现有的2万多岛民据说大都是中环上班族。在上下班高峰时间,“新渡轮”公司的气垫快艇是否也像香港地铁一样挤得像沙丁鱼罐头?但即便如此,水上通勤仍有一种独特的悠闲意味,和地下铁不同。在工作日,人去岛空,长洲变成退休老人的天下,安老院附近的树阴里搭起了露天麻将桌,戴着老花镜的牌客们认真地砌着方城消磨时间。
年轻人也没有完全绝迹,他们多是一副游手好闲的“古惑仔”打扮,肤色比都市青年略黑一些,三三两两踩着自行车在海旁路上晃过来荡过去。
不巧的是,没赶上长洲一年一度的盛大节日“太平清醮”。北帝庙(海神庙)广场上,打醮时搭起的“包山”支架已拆了大半,竹竿零乱散落一地,不远处用竹棚搭成的戏台倒是保留完好,四周插满彩旗经幡,正上方贴着彩纸横幅,写有“恭祝玄天上帝”、“敬奉蒲觞祈上帝请将艾剑镇群魔”等大字标语。细看舞台上的戏牌,上演剧目却是一出《烈女报夫仇》,可见打醮所唱的大戏也不一定都是神功戏,大众喜欢的毕竟还是“寓教于乐”的世俗题材。
究竟何物为“醮”?古书有言:“醮诸神,礼太乙。”所谓“醮”就是祈求风调雨顺、国泰民安的祭神仪式。《隋书》中提到,“夜中于星辰之下,陈放酒脯、饼饵、币物,历祀天皇、太乙,祀五星列宿,为书如上章之仪以奏之,名之为醮。”道教、佛教盛行后,原始的醮会发展成有僧侣设坛念经祈祷的民间传统节日,名为“打醮”,再往后,除祈神谢恩之外又增添了祭鬼告魂的内容。在醮会上,和尚、道士与鬼神沟通的媒介作用是必不可少的。

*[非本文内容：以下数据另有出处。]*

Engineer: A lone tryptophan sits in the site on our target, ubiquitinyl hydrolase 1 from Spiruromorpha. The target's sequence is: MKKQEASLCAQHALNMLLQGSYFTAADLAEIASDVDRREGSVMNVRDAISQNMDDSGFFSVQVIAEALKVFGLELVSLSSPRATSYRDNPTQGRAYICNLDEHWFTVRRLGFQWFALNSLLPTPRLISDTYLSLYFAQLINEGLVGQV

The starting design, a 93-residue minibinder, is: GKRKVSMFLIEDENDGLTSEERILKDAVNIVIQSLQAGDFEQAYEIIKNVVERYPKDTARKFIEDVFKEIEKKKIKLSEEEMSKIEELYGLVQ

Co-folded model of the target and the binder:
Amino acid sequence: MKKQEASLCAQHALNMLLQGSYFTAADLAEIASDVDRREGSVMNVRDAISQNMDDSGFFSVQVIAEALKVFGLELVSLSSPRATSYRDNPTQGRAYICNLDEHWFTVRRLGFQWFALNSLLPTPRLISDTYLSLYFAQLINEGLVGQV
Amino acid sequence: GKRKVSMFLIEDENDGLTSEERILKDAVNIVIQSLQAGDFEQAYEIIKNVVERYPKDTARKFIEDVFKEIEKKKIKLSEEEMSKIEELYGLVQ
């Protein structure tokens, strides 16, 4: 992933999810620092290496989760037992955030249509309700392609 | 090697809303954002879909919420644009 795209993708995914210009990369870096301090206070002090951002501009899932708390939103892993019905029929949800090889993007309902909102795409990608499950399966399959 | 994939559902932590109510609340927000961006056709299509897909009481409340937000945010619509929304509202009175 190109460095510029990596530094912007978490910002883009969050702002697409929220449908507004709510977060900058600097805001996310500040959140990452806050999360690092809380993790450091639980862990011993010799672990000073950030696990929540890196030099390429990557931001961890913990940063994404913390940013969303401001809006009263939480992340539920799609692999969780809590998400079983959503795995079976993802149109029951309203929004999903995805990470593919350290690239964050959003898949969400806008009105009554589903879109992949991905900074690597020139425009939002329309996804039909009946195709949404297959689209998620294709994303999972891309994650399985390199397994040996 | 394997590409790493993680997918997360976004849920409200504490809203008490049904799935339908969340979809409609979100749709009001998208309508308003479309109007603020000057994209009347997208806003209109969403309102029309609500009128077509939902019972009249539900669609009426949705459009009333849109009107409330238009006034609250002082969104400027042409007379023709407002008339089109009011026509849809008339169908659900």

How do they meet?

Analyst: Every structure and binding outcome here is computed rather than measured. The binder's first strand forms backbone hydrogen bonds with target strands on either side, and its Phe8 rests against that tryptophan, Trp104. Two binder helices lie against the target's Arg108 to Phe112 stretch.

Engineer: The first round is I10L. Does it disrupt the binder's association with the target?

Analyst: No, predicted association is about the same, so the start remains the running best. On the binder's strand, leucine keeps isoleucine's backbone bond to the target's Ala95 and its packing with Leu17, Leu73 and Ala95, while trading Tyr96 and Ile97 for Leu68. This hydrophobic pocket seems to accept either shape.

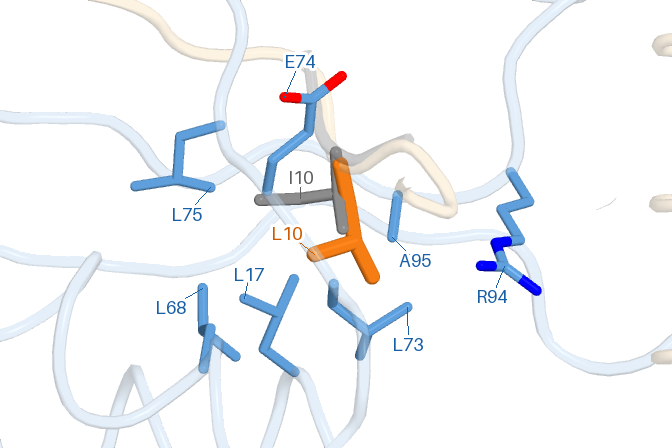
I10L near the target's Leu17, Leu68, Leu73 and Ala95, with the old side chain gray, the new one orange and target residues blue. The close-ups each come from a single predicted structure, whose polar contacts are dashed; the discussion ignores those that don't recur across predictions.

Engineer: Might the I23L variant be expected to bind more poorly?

“醮”分为平安醮、瘟醮、庆成醮、火醮四种,太平清醮属于谢神庇佑、祈求平安的“平安醮”。依照惯例,长洲醮会在每年农历四月举行,建醮期持续五天,届时每家每户挂出“醮灯”,全岛要斋戒三天,北帝庙前立起三个高大的纸扎神像(大士王、土地公及山神),神棚内点燃螺旋形的塔香,饼家加紧蒸制素豆沙包以应付“包山”所需——蒸包穿成一串串,垒成三座巨型玉米棒似的“包山”,在节日结束前的最后一个午夜,身手敏捷的年轻汉子互相比拼着攀上包山抢摘包子,装入腰间的布袋,这就是著名的“抢包山”了。有时人们在半空中打起架来,比戏台上的大戏还好看,由于这项民间“体育比赛”的危险性太大,近年已被废止。
我在长洲见到的只是热闹过后的残景。包山拆掉了,神棚内三座纸扎神像也已被运往海边焚化升天,空留下一圈圈燃烧了一半的塔香和写有善信姓名的彩纸。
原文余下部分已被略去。